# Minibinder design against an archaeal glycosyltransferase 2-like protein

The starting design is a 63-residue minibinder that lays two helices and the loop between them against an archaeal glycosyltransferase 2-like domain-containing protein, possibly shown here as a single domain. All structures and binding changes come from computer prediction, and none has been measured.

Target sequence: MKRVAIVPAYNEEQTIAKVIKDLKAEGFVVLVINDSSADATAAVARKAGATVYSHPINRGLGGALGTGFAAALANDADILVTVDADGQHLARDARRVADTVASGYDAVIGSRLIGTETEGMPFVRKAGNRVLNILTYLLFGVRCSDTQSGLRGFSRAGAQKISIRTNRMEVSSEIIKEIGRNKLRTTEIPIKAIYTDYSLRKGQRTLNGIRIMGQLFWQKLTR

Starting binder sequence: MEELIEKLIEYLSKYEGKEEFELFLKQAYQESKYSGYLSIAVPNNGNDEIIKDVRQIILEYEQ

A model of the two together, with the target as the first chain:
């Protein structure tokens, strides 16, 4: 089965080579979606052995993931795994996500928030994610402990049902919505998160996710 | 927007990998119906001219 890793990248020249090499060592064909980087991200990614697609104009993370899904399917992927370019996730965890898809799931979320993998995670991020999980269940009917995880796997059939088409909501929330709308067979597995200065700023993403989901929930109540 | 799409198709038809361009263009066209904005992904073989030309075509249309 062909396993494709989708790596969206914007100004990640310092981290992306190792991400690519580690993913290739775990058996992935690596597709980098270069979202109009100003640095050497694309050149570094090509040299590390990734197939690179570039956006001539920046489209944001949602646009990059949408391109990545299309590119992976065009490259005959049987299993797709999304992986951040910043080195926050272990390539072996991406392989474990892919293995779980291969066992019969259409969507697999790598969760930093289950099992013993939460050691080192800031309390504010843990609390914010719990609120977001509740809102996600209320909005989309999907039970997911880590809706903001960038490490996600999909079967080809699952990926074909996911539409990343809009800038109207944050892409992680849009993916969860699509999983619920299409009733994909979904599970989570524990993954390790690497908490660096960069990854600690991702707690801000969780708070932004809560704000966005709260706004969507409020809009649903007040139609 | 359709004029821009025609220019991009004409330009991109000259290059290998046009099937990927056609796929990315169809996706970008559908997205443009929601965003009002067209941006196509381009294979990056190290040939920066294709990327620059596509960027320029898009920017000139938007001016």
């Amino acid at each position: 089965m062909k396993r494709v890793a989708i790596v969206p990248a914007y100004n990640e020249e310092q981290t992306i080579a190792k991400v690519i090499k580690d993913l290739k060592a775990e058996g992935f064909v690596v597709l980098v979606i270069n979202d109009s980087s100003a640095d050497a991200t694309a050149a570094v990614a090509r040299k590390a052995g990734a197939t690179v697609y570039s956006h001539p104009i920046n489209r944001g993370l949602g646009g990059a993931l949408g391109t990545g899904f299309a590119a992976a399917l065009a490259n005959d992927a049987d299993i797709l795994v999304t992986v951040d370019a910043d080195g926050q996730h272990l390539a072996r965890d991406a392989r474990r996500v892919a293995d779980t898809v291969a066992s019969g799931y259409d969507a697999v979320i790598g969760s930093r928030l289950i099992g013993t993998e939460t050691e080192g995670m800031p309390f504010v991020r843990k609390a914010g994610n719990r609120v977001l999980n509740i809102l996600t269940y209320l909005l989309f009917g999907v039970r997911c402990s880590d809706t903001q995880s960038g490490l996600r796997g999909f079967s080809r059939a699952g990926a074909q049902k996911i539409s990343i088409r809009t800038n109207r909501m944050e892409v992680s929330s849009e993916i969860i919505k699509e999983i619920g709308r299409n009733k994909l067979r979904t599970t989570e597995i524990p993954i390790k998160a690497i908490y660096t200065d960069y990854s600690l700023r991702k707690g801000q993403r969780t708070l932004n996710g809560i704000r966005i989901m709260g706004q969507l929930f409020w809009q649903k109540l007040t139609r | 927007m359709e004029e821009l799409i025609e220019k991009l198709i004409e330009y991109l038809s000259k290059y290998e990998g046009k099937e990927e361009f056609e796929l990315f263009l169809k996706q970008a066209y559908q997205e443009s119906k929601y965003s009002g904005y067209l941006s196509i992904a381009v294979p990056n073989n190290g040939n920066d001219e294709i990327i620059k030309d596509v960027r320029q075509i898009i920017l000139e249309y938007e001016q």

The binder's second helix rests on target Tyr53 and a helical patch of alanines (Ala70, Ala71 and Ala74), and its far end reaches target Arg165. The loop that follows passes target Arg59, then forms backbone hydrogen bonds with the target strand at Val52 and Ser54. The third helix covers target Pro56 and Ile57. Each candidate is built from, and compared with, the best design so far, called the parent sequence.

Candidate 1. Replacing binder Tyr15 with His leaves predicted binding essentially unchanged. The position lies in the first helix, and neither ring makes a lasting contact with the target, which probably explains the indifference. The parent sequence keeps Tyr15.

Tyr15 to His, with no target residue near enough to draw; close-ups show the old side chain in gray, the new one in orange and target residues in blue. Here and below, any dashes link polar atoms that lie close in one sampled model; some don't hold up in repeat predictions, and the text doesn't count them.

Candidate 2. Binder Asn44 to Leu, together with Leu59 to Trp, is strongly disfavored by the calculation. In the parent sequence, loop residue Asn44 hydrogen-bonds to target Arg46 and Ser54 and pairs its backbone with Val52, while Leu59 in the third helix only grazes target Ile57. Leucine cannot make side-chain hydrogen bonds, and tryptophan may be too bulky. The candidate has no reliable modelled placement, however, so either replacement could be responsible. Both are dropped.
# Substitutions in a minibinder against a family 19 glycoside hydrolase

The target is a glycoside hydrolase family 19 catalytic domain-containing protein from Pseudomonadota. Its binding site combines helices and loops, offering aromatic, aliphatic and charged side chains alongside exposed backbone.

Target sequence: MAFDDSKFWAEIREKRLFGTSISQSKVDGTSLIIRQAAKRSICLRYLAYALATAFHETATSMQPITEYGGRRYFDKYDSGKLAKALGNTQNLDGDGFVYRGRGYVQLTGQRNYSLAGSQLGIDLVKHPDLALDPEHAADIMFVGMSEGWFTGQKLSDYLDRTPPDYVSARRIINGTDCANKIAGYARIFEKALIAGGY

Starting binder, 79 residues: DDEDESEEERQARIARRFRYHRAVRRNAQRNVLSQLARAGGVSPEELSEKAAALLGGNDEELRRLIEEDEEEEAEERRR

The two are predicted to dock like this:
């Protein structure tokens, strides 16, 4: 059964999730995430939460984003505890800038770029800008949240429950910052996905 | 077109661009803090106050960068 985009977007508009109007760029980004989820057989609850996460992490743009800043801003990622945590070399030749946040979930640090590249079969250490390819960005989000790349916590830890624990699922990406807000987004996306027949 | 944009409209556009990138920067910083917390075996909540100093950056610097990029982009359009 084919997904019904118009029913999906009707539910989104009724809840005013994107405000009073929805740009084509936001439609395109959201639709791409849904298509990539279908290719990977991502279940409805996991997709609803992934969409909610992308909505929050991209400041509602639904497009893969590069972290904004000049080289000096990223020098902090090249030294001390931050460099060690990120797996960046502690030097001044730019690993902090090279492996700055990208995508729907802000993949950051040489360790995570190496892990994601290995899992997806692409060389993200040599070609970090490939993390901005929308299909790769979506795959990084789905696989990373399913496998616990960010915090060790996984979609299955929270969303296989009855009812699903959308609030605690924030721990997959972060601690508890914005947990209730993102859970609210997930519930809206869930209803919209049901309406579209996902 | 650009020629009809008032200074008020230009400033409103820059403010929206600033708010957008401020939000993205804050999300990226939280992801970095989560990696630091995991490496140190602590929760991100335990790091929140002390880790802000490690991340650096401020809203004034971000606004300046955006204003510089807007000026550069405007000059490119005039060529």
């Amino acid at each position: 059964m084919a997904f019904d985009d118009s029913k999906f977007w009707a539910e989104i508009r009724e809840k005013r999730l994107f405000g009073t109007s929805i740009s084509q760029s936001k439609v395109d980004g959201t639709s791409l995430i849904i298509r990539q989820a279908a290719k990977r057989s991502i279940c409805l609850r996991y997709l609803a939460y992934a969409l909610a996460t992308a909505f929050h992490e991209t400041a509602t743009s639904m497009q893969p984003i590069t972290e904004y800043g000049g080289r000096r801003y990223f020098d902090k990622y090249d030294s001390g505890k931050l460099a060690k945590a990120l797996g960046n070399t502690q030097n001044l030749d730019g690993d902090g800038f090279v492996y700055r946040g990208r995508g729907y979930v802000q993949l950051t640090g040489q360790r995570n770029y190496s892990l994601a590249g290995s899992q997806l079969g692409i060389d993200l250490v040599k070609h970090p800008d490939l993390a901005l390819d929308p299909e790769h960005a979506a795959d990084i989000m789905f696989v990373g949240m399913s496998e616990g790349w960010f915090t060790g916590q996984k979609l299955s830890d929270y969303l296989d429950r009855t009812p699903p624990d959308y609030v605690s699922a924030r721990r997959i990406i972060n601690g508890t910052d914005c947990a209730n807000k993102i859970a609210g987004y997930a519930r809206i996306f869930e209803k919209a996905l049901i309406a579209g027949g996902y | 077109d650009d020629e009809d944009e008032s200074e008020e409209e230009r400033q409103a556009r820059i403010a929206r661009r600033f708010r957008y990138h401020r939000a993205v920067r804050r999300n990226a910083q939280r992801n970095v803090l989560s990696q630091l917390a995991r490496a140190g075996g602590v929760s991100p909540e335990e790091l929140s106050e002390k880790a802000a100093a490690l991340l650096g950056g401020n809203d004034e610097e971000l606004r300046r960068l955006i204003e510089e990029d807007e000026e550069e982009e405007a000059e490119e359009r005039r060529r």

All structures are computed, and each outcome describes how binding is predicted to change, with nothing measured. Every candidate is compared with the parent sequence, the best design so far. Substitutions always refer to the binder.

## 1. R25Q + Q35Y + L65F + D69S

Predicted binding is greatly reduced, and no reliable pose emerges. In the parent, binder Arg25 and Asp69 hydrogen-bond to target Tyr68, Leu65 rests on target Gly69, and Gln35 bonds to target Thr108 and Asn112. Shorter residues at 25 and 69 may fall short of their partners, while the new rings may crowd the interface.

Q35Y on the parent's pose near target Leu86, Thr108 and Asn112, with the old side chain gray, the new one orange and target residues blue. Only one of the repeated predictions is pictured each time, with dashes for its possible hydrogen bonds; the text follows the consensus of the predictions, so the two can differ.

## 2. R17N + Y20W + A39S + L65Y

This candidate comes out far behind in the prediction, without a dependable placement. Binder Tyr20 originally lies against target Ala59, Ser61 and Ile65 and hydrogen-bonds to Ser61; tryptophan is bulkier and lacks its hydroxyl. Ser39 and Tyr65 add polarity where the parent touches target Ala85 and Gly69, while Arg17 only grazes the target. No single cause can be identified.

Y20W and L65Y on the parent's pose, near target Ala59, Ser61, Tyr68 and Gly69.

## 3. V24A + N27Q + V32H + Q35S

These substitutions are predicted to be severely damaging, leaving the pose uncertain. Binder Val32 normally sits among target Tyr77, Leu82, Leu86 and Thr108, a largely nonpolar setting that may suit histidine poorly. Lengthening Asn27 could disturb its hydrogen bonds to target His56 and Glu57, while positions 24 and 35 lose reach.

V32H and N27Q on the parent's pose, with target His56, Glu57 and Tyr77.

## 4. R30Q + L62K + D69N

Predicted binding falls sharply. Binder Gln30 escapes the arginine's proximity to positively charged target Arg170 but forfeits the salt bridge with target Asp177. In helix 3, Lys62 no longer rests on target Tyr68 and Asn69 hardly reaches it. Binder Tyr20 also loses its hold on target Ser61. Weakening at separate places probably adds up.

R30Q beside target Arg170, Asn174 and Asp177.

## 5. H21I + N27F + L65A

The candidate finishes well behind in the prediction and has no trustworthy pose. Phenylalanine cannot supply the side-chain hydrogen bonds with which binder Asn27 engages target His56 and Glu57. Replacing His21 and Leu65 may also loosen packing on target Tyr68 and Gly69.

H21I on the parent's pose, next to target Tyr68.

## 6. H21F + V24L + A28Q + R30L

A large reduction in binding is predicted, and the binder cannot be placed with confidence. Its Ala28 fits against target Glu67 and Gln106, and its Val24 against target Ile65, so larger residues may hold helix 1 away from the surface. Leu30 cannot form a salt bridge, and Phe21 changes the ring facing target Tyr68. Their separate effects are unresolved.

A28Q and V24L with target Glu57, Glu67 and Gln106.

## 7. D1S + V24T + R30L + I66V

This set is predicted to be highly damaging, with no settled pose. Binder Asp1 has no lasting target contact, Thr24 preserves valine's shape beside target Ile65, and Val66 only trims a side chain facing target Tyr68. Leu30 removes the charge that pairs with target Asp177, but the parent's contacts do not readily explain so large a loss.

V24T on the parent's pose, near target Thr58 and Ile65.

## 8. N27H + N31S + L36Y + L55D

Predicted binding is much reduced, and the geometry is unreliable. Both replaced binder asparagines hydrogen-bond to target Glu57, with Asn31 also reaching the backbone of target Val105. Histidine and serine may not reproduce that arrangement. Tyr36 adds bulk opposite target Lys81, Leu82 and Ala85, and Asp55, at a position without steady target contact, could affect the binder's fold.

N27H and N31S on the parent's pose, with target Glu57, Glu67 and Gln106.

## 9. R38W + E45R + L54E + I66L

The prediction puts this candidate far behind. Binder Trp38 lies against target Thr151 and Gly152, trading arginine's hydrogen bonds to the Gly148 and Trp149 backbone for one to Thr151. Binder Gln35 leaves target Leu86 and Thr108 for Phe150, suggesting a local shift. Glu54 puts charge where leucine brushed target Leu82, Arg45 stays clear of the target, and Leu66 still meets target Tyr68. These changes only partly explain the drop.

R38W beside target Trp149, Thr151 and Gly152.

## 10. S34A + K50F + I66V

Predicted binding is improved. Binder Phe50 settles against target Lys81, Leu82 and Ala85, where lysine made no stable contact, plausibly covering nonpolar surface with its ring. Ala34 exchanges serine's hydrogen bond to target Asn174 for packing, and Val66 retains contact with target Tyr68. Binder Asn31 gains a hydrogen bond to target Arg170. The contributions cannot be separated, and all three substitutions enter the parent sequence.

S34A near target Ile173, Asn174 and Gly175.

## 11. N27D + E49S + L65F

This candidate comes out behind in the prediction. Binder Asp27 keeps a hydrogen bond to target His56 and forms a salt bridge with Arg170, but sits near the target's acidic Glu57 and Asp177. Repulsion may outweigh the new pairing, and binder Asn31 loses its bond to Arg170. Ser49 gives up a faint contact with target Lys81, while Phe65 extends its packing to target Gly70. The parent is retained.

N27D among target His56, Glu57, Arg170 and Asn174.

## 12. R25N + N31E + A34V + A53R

- - - - -

§ **WORK INSTRUCTION**:
Every line of the records above where the string "damaging" is found should be copied.

§ **ANSWER AREA**:
These substitutions are predicted to be severely damaging, leaving the pose uncertain. Binder Val32 normally sits among target Tyr77, Leu82, Leu86 and Thr108, a largely nonpolar setting that may suit histidine poorly. Lengthening Asn27 could disturb its hydrogen bonds to target His56 and Glu57, while positions 24 and 35 lose reach.
This set is predicted to be highly damaging, with no settled pose. Binder Asp1 has no lasting target contact, Thr24 preserves valine's shape beside target Ile65, and Val66 only trims a side chain facing target Tyr68. Leu30 removes the charge that pairs with target Asp177, but the parent's contacts do not readily explain so large a loss.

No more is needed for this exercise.